▸ Your goal: All lines from the one containing "User: What does heavy-chain K54R change?" to the end of the listing below should be output exactly; omit the pictures.
--- Supplied entries ---
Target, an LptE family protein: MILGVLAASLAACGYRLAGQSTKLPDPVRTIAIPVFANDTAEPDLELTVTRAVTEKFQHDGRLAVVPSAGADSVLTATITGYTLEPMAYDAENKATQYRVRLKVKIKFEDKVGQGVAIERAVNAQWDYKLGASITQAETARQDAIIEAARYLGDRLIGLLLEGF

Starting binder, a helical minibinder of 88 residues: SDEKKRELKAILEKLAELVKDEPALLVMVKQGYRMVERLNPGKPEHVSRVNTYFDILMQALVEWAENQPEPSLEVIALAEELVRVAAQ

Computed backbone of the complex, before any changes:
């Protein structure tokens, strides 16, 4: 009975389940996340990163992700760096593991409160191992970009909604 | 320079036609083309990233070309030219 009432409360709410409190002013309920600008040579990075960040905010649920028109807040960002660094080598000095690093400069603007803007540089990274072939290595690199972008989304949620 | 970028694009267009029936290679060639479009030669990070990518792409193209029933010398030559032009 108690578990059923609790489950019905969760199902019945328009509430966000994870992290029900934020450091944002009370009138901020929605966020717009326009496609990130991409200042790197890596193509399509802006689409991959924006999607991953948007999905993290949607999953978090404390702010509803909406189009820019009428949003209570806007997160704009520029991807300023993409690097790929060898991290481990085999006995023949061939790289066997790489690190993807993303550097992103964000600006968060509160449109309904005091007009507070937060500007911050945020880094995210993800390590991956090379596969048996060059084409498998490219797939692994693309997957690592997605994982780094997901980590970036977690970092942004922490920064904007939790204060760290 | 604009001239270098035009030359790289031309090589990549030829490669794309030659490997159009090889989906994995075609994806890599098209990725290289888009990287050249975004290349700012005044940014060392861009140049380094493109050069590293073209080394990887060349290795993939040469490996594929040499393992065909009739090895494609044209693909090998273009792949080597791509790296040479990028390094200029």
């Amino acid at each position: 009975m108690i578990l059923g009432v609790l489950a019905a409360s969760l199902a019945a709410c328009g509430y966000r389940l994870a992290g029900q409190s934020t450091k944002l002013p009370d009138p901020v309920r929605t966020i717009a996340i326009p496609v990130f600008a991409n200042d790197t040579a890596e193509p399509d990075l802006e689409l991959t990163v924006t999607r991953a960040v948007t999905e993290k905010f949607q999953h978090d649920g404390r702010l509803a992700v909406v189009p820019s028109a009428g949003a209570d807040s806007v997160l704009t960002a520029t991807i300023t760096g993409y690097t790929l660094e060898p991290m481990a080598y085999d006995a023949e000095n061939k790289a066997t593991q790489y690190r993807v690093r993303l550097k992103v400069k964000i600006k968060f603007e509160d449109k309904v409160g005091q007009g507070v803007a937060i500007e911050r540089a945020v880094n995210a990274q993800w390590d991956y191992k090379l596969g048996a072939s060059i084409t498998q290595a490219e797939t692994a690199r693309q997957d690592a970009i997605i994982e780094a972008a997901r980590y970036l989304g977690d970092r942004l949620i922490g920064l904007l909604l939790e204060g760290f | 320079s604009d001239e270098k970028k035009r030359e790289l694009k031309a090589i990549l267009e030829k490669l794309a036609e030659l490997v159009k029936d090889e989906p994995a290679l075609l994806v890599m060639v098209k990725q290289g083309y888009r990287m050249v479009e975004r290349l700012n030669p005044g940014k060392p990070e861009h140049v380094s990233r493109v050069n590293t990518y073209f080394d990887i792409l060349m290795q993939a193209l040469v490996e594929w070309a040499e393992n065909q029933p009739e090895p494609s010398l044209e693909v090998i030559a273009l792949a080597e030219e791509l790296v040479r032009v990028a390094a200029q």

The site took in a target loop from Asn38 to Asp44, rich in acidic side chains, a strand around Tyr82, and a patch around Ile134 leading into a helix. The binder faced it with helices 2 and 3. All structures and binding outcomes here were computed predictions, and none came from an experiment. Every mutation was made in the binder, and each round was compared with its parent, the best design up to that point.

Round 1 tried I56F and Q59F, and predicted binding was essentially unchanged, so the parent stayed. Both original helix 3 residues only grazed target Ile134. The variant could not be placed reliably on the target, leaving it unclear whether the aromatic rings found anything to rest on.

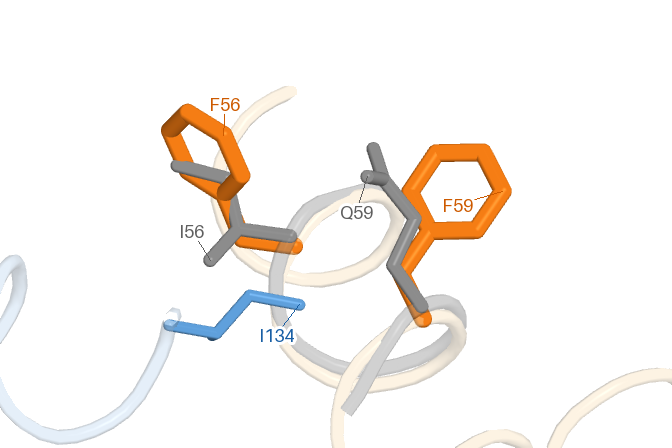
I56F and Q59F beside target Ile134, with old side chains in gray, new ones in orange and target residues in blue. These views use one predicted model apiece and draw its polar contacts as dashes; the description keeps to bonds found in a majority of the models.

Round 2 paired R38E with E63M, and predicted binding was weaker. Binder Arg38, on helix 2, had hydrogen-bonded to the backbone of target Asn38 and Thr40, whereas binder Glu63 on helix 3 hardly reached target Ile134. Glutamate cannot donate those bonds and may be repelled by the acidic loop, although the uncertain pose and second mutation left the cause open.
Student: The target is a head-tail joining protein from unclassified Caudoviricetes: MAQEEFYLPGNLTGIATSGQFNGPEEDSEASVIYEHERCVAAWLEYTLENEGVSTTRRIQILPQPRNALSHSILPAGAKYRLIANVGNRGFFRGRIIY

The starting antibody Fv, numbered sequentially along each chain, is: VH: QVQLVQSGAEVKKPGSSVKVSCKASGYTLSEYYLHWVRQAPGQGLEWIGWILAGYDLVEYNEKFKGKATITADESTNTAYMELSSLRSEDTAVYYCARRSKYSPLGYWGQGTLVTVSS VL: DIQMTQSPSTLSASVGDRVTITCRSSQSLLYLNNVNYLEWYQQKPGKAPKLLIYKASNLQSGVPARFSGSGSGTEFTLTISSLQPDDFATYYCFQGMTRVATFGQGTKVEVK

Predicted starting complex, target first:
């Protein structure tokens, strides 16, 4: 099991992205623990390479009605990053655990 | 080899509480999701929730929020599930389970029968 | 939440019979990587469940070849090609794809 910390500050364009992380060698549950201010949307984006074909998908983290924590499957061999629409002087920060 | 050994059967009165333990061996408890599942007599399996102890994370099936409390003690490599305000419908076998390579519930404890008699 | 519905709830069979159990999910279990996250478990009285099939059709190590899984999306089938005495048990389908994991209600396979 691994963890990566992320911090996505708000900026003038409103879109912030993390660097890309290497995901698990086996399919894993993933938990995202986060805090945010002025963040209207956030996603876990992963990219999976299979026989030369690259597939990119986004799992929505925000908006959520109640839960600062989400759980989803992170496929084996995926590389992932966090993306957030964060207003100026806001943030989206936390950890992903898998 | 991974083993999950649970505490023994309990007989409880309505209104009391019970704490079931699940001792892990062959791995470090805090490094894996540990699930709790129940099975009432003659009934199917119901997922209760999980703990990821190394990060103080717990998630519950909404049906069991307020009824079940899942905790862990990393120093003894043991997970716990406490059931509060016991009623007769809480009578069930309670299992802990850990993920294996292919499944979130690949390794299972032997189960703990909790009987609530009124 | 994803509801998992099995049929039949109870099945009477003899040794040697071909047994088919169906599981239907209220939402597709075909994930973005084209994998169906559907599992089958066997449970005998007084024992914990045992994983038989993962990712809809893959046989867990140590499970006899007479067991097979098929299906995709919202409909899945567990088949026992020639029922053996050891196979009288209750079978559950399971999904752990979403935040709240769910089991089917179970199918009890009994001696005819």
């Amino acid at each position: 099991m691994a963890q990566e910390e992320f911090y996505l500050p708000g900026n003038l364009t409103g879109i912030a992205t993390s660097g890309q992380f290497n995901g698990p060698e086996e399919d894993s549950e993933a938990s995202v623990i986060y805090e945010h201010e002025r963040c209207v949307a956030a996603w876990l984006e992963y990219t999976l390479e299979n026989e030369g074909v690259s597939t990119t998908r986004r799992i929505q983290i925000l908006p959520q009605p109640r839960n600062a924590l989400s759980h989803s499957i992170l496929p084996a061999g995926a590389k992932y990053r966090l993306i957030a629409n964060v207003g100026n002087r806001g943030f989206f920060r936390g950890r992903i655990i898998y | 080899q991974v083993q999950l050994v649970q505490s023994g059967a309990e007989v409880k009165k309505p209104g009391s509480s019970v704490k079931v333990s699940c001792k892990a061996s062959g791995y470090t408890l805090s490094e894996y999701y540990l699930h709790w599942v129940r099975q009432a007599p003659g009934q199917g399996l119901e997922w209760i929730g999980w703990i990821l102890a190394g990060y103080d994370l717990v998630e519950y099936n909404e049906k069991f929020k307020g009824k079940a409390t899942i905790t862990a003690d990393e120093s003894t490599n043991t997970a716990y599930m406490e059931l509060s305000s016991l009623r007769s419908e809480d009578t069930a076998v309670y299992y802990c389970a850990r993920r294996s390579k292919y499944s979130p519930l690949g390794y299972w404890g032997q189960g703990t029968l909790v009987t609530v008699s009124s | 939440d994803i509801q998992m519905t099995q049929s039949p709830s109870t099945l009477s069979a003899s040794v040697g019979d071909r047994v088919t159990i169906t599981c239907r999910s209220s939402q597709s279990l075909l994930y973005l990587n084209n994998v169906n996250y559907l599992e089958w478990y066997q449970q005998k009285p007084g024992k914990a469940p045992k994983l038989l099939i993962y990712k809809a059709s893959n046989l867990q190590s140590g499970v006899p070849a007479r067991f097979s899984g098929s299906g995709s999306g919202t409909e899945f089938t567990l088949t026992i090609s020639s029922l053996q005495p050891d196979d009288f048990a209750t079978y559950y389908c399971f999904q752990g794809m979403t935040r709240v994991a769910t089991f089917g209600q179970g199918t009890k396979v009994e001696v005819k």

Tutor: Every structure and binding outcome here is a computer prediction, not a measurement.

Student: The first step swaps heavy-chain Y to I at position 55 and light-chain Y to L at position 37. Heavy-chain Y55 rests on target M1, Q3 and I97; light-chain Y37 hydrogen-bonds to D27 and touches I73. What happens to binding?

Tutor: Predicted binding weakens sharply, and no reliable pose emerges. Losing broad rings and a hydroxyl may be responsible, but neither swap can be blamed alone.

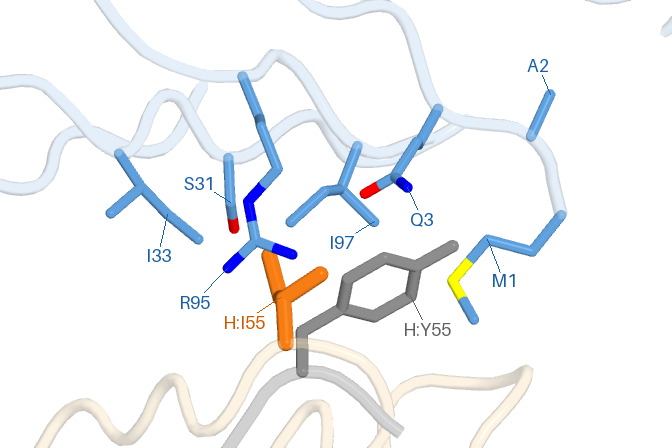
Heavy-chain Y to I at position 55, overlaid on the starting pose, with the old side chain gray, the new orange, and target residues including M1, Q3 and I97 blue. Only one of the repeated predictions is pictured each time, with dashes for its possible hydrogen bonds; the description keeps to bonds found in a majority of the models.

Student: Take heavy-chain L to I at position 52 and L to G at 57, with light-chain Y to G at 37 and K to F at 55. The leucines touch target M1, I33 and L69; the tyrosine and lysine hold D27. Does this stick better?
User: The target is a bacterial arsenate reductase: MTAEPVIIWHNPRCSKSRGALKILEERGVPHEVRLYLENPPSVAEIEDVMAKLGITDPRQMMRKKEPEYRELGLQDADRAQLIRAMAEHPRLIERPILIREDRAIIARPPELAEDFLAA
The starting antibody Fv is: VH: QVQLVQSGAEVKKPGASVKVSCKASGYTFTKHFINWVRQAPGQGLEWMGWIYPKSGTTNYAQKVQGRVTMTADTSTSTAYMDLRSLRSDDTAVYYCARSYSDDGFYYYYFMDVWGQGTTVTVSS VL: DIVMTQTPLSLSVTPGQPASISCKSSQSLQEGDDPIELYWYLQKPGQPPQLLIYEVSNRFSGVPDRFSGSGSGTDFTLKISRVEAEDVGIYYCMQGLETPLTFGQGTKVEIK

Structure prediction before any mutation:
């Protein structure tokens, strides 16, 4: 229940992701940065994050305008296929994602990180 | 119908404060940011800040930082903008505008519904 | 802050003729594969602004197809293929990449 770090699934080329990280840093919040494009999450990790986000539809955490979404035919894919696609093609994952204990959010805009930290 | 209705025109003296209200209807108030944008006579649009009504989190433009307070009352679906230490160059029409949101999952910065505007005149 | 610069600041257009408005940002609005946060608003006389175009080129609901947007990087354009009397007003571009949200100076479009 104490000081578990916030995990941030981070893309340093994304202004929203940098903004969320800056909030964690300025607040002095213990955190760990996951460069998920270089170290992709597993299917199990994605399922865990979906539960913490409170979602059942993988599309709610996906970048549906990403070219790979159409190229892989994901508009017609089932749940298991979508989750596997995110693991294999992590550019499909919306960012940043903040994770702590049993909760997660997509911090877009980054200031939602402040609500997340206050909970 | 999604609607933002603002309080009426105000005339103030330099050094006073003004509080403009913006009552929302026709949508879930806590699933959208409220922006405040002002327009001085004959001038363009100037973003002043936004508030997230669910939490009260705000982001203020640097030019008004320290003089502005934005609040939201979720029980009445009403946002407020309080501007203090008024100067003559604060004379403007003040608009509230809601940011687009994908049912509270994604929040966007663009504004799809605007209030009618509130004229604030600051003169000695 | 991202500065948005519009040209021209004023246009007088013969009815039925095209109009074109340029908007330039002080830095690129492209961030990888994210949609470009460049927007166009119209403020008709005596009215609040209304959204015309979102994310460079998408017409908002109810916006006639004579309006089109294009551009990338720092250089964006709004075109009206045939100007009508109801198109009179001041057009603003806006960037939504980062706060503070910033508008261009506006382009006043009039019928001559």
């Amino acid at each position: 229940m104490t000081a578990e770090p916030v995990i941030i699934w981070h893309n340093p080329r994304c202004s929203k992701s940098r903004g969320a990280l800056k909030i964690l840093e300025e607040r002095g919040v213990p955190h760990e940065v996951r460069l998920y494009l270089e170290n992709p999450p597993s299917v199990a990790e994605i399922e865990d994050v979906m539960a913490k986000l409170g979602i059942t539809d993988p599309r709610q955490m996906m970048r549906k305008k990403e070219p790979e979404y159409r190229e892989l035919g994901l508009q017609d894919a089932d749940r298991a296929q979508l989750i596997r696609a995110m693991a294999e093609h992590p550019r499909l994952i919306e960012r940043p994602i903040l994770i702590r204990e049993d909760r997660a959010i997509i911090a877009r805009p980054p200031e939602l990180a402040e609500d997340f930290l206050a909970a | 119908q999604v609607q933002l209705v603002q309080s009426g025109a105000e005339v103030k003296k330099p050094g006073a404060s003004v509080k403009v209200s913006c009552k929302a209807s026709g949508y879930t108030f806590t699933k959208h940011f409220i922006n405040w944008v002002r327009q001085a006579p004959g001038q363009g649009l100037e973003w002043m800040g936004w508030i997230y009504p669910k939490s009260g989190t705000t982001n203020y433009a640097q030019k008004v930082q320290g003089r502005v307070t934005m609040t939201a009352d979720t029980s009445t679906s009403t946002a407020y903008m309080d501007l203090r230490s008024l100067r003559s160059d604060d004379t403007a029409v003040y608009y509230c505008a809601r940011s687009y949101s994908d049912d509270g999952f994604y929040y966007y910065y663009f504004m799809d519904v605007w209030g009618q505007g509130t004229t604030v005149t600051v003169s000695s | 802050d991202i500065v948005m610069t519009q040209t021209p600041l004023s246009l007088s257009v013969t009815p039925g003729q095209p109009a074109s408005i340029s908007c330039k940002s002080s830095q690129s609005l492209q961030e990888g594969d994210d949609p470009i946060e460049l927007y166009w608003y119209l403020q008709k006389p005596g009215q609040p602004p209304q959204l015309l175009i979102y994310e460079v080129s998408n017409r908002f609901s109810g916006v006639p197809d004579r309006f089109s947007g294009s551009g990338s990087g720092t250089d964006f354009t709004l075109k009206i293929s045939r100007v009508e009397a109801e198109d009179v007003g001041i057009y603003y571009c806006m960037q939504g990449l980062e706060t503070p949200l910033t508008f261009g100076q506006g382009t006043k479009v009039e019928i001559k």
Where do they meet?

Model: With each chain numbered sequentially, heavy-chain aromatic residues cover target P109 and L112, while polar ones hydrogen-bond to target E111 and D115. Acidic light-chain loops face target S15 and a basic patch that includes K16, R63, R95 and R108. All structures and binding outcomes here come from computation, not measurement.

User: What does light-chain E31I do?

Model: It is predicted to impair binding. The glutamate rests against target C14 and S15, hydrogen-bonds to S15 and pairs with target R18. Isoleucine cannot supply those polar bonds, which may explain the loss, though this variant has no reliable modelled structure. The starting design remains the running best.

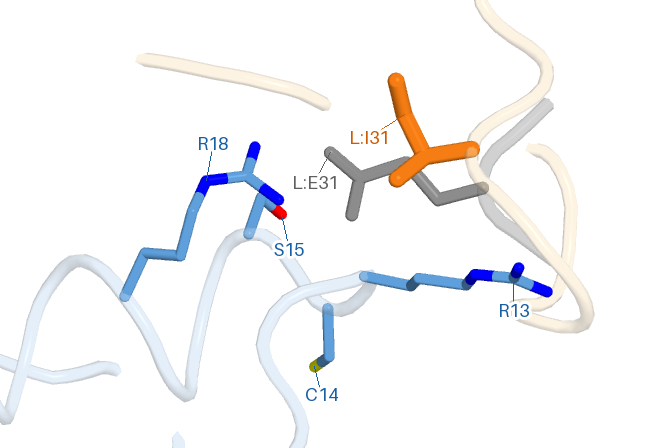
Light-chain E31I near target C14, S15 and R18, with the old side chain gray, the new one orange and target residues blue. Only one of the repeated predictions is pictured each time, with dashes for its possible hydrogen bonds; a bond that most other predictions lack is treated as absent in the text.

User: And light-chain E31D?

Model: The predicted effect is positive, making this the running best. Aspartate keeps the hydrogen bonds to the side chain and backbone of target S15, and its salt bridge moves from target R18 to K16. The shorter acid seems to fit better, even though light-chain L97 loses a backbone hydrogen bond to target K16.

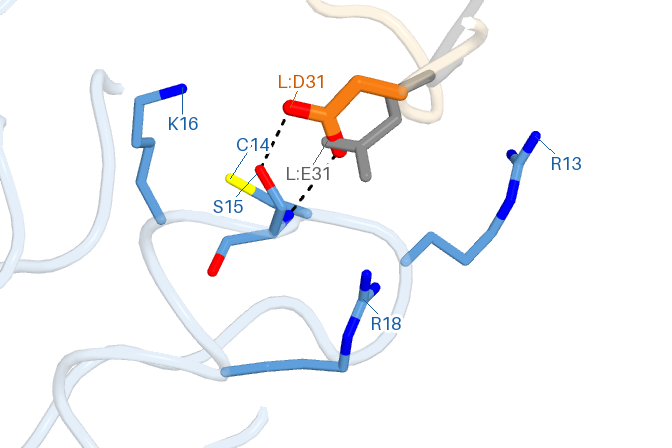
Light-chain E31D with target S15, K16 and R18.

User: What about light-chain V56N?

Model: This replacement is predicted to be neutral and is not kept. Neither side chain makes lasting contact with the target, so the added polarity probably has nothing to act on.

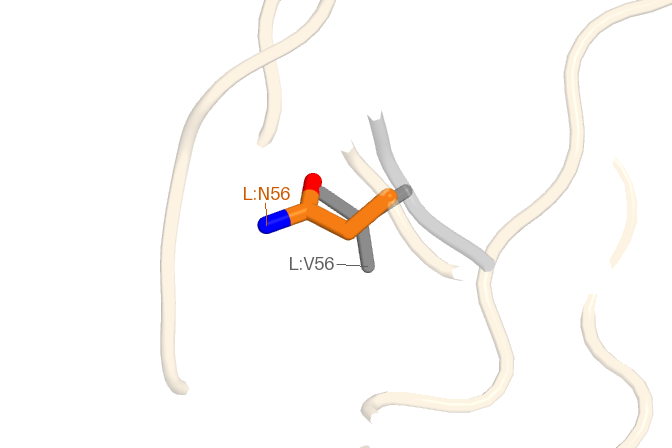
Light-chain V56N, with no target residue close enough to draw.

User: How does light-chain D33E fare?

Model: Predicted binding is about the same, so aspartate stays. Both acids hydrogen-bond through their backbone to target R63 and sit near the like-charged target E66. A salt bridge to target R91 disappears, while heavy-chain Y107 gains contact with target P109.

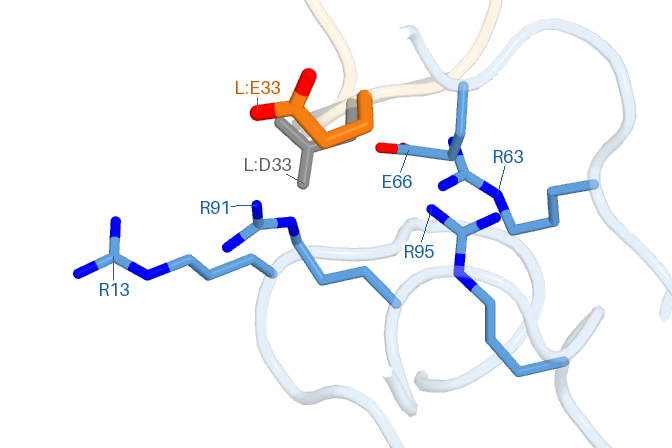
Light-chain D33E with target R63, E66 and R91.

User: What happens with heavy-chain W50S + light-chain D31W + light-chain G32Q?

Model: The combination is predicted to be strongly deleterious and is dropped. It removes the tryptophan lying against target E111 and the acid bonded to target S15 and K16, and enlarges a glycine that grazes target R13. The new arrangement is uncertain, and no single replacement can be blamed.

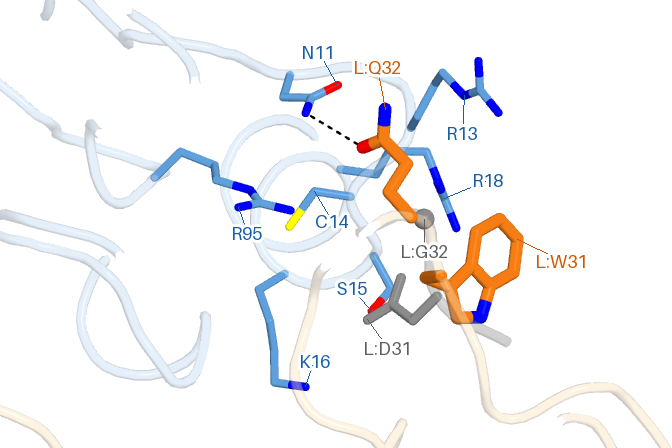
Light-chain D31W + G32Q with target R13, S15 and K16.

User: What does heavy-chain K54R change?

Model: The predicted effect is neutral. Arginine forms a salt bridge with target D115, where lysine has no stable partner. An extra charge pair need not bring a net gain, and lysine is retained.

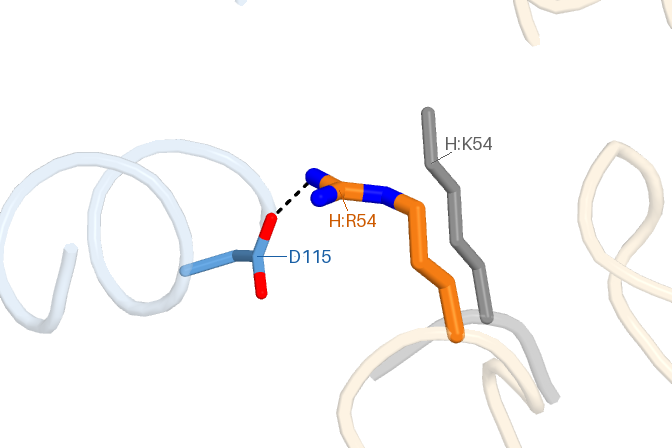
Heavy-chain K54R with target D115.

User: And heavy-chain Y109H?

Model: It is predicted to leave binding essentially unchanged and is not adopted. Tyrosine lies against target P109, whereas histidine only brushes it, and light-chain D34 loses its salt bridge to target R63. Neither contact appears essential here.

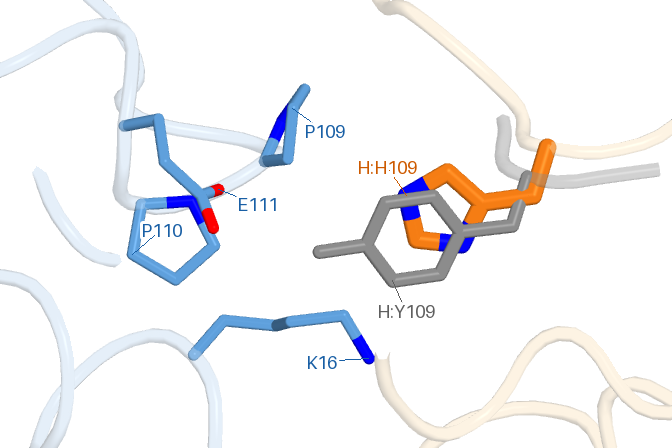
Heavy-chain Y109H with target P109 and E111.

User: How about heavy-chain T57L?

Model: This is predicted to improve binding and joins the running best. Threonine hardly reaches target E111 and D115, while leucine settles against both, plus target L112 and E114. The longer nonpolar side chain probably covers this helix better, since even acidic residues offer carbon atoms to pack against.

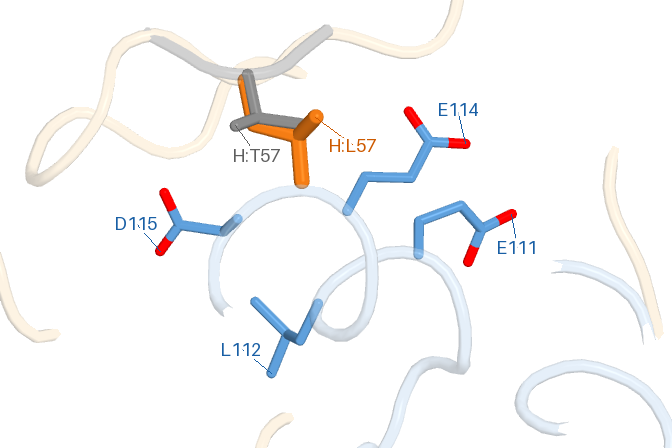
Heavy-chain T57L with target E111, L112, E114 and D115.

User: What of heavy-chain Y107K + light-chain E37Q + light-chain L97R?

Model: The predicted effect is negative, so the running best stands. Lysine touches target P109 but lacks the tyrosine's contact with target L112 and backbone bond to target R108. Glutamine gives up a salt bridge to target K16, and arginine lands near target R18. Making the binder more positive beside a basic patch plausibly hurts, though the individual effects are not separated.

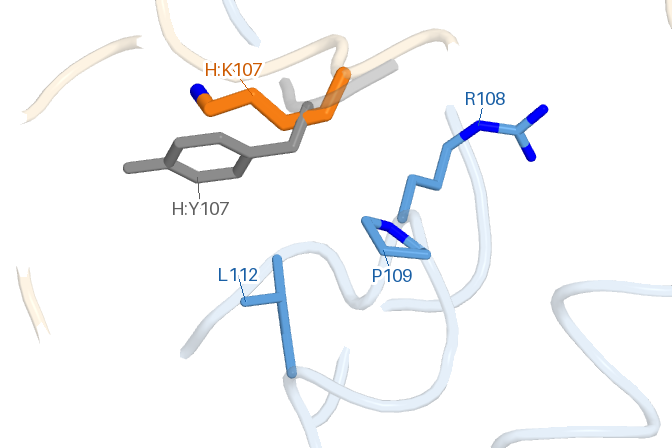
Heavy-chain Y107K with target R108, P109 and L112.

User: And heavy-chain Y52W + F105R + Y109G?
---
▸ Exercise solution:
User: What does heavy-chain K54R change?

Model: The predicted effect is neutral. Arginine forms a salt bridge with target D115, where lysine has no stable partner. An extra charge pair need not bring a net gain, and lysine is retained.

Heavy-chain K54R with target D115.

User: And heavy-chain Y109H?

Model: It is predicted to leave binding essentially unchanged and is not adopted. Tyrosine lies against target P109, whereas histidine only brushes it, and light-chain D34 loses its salt bridge to target R63. Neither contact appears essential here.

Heavy-chain Y109H with target P109 and E111.

User: How about heavy-chain T57L?

Model: This is predicted to improve binding and joins the running best. Threonine hardly reaches target E111 and D115, while leucine settles against both, plus target L112 and E114. The longer nonpolar side chain probably covers this helix better, since even acidic residues offer carbon atoms to pack against.

Heavy-chain T57L with target E111, L112, E114 and D115.

User: What of heavy-chain Y107K + light-chain E37Q + light-chain L97R?

Model: The predicted effect is negative, so the running best stands. Lysine touches target P109 but lacks the tyrosine's contact with target L112 and backbone bond to target R108. Glutamine gives up a salt bridge to target K16, and arginine lands near target R18. Making the binder more positive beside a basic patch plausibly hurts, though the individual effects are not separated.

Heavy-chain Y107K with target R108, P109 and L112.

User: And heavy-chain Y52W + F105R + Y109G?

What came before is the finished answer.